• **What you should do**:
Lines to restate from the data below: from the one containing "Designing a minibinder" to the one containing "How does p.Gln24Phe, further", both included. Give them again exactly, and only them.

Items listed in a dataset

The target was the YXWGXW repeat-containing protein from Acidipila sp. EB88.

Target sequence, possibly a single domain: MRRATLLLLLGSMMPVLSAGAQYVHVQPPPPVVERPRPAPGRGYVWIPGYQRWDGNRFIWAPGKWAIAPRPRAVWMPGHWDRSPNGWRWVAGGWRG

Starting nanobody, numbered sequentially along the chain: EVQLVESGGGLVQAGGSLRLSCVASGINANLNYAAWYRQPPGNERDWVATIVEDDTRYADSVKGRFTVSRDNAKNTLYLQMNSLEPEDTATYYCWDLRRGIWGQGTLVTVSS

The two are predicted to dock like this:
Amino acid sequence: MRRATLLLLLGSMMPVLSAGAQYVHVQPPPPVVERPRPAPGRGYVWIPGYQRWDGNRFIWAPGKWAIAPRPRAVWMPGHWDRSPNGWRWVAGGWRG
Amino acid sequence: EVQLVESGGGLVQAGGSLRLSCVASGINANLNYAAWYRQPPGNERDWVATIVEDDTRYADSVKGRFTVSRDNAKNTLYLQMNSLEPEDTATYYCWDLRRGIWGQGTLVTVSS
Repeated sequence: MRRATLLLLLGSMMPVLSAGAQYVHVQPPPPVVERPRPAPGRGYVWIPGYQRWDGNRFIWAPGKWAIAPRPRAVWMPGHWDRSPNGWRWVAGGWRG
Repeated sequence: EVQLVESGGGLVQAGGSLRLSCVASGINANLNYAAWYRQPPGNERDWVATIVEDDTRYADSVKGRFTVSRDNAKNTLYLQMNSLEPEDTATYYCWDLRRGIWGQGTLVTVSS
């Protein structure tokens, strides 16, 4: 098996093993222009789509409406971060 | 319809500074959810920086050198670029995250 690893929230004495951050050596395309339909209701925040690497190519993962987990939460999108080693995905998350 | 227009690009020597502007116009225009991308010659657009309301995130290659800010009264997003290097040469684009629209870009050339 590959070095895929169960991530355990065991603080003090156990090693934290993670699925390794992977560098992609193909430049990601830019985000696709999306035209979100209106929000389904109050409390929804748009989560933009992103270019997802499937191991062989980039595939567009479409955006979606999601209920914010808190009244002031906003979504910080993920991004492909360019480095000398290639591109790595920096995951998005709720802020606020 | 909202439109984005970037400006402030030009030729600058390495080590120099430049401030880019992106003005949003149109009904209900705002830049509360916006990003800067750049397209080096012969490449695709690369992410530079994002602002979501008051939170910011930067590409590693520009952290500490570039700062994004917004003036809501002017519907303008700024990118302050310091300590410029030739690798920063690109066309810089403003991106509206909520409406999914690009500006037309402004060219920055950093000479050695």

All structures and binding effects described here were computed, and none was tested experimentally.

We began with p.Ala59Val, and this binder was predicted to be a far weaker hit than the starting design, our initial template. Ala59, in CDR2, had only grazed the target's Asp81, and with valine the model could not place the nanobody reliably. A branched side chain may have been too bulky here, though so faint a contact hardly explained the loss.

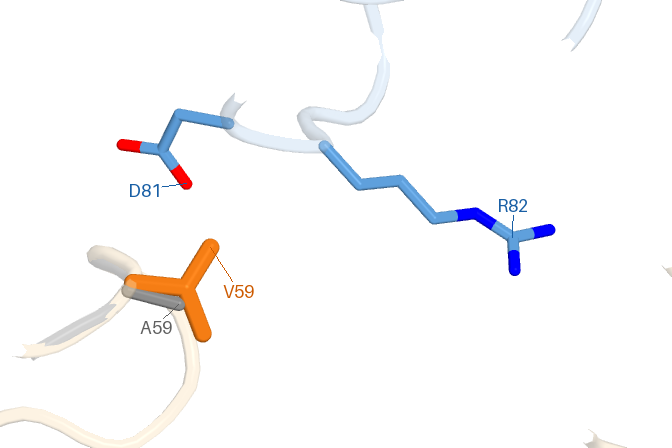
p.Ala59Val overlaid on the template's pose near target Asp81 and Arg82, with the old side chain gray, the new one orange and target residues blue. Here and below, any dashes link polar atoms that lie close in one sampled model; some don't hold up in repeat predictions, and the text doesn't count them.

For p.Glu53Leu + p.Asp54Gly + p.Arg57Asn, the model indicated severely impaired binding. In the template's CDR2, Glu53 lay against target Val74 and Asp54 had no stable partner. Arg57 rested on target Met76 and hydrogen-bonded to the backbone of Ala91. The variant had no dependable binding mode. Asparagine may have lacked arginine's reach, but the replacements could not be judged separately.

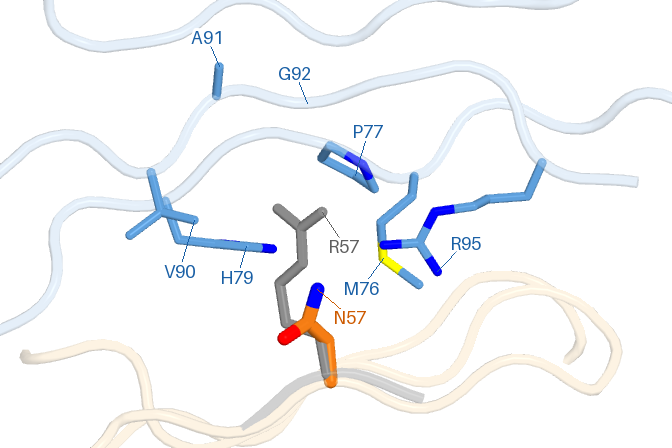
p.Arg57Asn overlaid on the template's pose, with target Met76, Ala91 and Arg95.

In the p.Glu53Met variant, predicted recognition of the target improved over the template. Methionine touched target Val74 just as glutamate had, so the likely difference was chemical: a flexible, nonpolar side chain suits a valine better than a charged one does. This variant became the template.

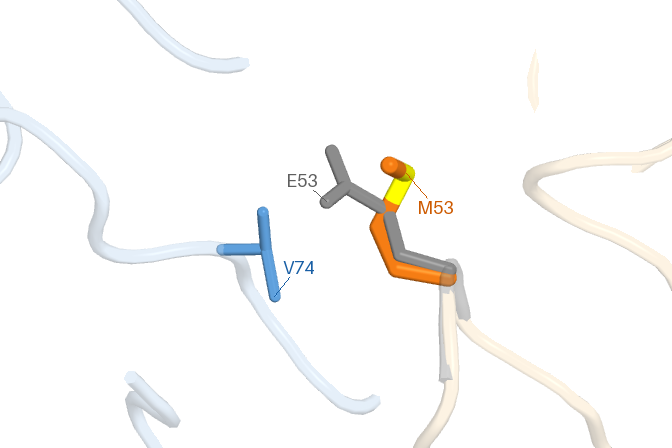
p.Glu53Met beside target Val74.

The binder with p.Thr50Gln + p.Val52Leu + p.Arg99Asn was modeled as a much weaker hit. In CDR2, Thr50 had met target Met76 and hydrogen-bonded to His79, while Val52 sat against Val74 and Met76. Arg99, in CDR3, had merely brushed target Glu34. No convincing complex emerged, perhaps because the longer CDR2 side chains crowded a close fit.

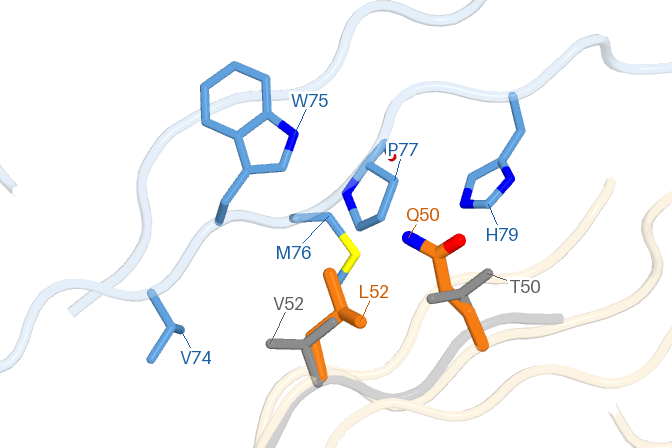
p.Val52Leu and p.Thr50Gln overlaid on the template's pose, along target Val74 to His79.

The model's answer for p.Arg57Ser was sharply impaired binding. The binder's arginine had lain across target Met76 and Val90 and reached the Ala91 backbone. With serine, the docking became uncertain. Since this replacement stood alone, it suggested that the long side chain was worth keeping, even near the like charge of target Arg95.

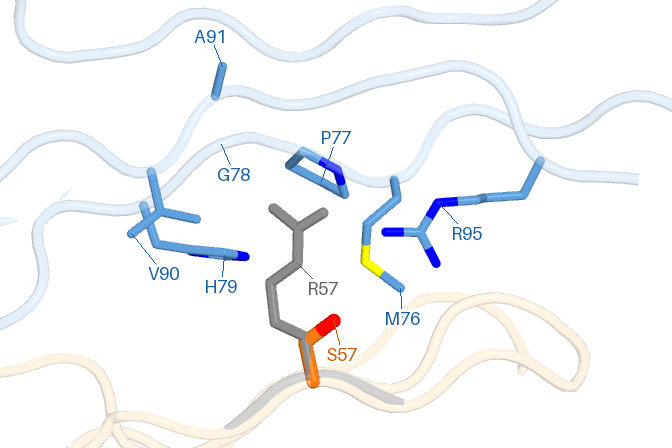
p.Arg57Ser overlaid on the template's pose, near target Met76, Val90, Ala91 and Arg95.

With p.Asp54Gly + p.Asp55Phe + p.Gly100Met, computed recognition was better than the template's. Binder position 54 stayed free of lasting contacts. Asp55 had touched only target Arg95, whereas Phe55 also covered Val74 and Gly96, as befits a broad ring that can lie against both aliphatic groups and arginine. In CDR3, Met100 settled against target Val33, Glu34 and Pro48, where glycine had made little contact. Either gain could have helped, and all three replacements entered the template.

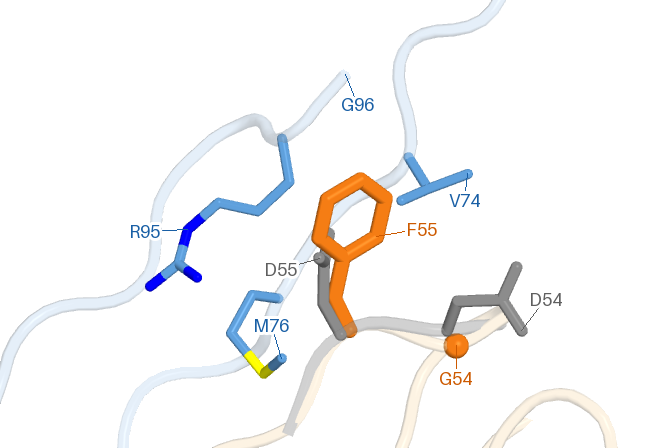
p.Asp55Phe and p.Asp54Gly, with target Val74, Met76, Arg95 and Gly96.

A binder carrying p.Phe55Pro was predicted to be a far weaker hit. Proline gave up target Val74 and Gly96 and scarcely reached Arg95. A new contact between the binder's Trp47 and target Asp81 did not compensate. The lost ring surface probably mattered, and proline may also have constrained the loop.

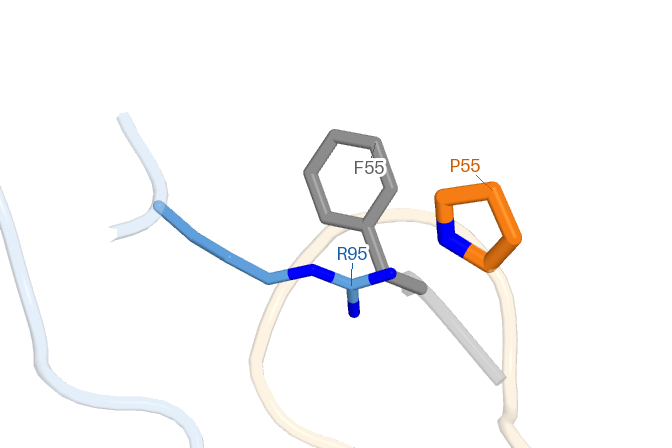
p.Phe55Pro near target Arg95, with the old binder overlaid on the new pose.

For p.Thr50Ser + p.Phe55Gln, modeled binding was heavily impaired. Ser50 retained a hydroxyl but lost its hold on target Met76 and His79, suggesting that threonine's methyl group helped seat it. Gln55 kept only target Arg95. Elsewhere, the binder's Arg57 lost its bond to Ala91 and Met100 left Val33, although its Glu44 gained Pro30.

--

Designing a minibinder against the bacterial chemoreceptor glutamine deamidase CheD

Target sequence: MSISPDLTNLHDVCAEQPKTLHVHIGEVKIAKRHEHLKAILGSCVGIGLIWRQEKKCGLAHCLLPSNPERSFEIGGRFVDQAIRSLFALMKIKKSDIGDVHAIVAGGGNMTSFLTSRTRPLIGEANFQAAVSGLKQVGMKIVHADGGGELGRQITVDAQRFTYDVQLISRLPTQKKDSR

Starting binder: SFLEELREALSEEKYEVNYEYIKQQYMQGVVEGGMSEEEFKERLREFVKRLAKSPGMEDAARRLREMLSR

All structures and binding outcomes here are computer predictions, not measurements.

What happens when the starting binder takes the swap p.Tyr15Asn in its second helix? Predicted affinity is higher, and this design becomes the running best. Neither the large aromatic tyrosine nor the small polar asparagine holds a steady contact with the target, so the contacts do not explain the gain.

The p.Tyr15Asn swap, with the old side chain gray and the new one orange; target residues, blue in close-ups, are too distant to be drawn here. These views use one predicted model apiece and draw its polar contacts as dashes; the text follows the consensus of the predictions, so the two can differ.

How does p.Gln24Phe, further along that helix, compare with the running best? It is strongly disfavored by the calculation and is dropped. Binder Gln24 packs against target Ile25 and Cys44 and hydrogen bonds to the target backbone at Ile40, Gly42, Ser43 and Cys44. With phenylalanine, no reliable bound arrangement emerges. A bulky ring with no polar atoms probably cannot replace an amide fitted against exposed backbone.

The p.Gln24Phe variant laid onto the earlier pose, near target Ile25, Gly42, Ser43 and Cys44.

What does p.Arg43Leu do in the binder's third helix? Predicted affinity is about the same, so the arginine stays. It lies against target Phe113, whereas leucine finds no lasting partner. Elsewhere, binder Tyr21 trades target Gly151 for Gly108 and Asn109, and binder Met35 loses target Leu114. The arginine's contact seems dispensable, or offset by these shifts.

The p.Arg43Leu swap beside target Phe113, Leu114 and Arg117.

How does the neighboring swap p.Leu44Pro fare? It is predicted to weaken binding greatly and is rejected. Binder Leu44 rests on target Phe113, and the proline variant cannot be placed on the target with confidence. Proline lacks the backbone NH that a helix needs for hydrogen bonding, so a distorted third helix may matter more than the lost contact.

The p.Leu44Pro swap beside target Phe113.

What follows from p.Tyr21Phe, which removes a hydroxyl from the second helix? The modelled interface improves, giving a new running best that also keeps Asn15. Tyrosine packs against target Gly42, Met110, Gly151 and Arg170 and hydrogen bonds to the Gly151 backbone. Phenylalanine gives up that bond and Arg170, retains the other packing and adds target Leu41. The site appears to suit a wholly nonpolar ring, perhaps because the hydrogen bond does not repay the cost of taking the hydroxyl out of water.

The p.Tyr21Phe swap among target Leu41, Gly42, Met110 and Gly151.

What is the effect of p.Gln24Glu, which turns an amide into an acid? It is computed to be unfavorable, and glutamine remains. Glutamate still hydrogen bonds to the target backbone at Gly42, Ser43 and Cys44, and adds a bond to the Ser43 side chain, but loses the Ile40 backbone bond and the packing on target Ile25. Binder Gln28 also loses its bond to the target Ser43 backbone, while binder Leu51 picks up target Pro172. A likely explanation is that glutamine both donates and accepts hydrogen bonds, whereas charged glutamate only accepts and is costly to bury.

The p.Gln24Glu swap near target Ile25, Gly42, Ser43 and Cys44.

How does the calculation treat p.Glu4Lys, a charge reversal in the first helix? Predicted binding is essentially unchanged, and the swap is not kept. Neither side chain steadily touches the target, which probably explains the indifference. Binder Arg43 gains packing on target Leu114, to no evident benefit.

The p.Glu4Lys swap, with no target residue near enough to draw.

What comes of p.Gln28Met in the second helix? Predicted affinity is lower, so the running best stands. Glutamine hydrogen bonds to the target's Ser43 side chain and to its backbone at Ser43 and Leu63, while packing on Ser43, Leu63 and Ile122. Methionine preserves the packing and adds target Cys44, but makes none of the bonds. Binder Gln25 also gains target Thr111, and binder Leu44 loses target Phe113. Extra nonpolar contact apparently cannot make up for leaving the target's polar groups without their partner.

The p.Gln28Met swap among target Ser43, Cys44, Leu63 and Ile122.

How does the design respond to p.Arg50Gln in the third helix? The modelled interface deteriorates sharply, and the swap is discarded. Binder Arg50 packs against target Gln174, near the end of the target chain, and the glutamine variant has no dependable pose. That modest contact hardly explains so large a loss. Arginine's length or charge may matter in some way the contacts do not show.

• **Written solution**:
Designing a minibinder against the bacterial chemoreceptor glutamine deamidase CheD

Target sequence: MSISPDLTNLHDVCAEQPKTLHVHIGEVKIAKRHEHLKAILGSCVGIGLIWRQEKKCGLAHCLLPSNPERSFEIGGRFVDQAIRSLFALMKIKKSDIGDVHAIVAGGGNMTSFLTSRTRPLIGEANFQAAVSGLKQVGMKIVHADGGGELGRQITVDAQRFTYDVQLISRLPTQKKDSR

Starting binder: SFLEELREALSEEKYEVNYEYIKQQYMQGVVEGGMSEEEFKERLREFVKRLAKSPGMEDAARRLREMLSR

All structures and binding outcomes here are computer predictions, not measurements.

What happens when the starting binder takes the swap p.Tyr15Asn in its second helix? Predicted affinity is higher, and this design becomes the running best. Neither the large aromatic tyrosine nor the small polar asparagine holds a steady contact with the target, so the contacts do not explain the gain.

The p.Tyr15Asn swap, with the old side chain gray and the new one orange; target residues, blue in close-ups, are too distant to be drawn here. These views use one predicted model apiece and draw its polar contacts as dashes; the text follows the consensus of the predictions, so the two can differ.

How does p.Gln24Phe, further along that helix, compare with the running best? It is strongly disfavored by the calculation and is dropped. Binder Gln24 packs against target Ile25 and Cys44 and hydrogen bonds to the target backbone at Ile40, Gly42, Ser43 and Cys44. With phenylalanine, no reliable bound arrangement emerges. A bulky ring with no polar atoms probably cannot replace an amide fitted against exposed backbone.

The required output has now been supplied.